[Opening RECORDS TO USE section]

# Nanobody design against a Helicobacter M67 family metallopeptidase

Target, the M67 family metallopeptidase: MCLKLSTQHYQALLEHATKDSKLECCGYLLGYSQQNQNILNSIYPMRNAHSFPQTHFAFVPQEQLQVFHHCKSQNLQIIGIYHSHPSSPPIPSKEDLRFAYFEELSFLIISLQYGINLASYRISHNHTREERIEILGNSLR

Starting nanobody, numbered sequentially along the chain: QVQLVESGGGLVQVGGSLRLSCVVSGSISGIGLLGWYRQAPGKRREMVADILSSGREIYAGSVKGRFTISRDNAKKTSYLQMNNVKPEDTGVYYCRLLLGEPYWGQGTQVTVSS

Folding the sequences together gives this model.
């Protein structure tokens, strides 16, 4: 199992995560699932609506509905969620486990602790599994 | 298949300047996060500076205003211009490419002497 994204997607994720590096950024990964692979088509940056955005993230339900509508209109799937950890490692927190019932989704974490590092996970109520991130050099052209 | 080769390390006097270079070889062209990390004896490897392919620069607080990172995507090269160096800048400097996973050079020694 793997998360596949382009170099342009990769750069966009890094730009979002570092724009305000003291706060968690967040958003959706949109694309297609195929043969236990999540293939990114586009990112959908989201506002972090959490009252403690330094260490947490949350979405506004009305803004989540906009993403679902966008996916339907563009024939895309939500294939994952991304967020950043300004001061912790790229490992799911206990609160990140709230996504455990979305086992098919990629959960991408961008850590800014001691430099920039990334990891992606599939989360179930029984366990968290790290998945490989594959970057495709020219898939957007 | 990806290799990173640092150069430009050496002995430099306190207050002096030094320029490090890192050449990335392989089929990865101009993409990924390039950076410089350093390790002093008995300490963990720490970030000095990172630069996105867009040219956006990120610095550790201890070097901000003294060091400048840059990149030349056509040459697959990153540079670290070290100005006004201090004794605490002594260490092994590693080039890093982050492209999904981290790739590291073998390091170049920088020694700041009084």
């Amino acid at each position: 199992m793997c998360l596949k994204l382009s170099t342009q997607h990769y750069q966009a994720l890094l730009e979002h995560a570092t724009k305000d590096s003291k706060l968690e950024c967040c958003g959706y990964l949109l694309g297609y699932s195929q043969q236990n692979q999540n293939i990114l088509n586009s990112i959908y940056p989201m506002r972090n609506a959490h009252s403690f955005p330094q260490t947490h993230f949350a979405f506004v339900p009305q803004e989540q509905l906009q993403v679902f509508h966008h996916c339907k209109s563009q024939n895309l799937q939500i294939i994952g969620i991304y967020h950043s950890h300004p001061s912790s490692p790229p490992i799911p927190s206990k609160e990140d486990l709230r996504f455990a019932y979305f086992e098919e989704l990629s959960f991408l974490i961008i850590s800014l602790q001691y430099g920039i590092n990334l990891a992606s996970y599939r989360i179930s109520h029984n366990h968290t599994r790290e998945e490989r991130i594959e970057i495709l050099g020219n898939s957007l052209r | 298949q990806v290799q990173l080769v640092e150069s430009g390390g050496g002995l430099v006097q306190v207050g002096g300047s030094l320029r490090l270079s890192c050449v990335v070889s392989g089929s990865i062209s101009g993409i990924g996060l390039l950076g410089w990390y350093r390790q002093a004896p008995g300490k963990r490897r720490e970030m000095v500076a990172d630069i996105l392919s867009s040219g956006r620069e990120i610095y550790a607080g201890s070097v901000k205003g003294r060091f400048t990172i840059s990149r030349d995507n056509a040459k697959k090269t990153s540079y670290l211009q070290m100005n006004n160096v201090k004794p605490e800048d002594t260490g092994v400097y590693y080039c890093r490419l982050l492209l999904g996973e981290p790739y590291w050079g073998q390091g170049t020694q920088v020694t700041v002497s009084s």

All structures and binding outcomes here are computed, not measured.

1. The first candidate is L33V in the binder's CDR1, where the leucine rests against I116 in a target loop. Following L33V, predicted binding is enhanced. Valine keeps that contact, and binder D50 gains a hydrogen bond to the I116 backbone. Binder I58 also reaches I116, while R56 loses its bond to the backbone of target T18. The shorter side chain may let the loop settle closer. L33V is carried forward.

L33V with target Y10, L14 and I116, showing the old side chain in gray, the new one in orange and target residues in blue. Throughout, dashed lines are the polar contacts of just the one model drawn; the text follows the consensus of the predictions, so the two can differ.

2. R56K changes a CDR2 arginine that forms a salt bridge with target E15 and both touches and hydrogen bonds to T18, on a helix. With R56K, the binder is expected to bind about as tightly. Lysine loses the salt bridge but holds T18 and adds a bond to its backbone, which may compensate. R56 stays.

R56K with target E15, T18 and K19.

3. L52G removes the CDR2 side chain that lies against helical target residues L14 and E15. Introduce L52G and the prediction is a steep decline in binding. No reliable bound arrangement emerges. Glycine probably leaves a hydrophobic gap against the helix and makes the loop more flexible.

[Closing RECORDS TO USE section]

:: TASK TO COMPLETE ::
In the answer, the lines from the first line of the data above through the line containing "Target, the M67" must appear exactly as written, with nothing else.

:: RESPONSE AREA ::
# Nanobody design against a Helicobacter M67 family metallopeptidase

Target, the M67 family metallopeptidase: MCLKLSTQHYQALLEHATKDSKLECCGYLLGYSQQNQNILNSIYPMRNAHSFPQTHFAFVPQEQLQVFHHCKSQNLQIIGIYHSHPSSPPIPSKEDLRFAYFEELSFLIISLQYGINLASYRISHNHTREERIEILGNSLR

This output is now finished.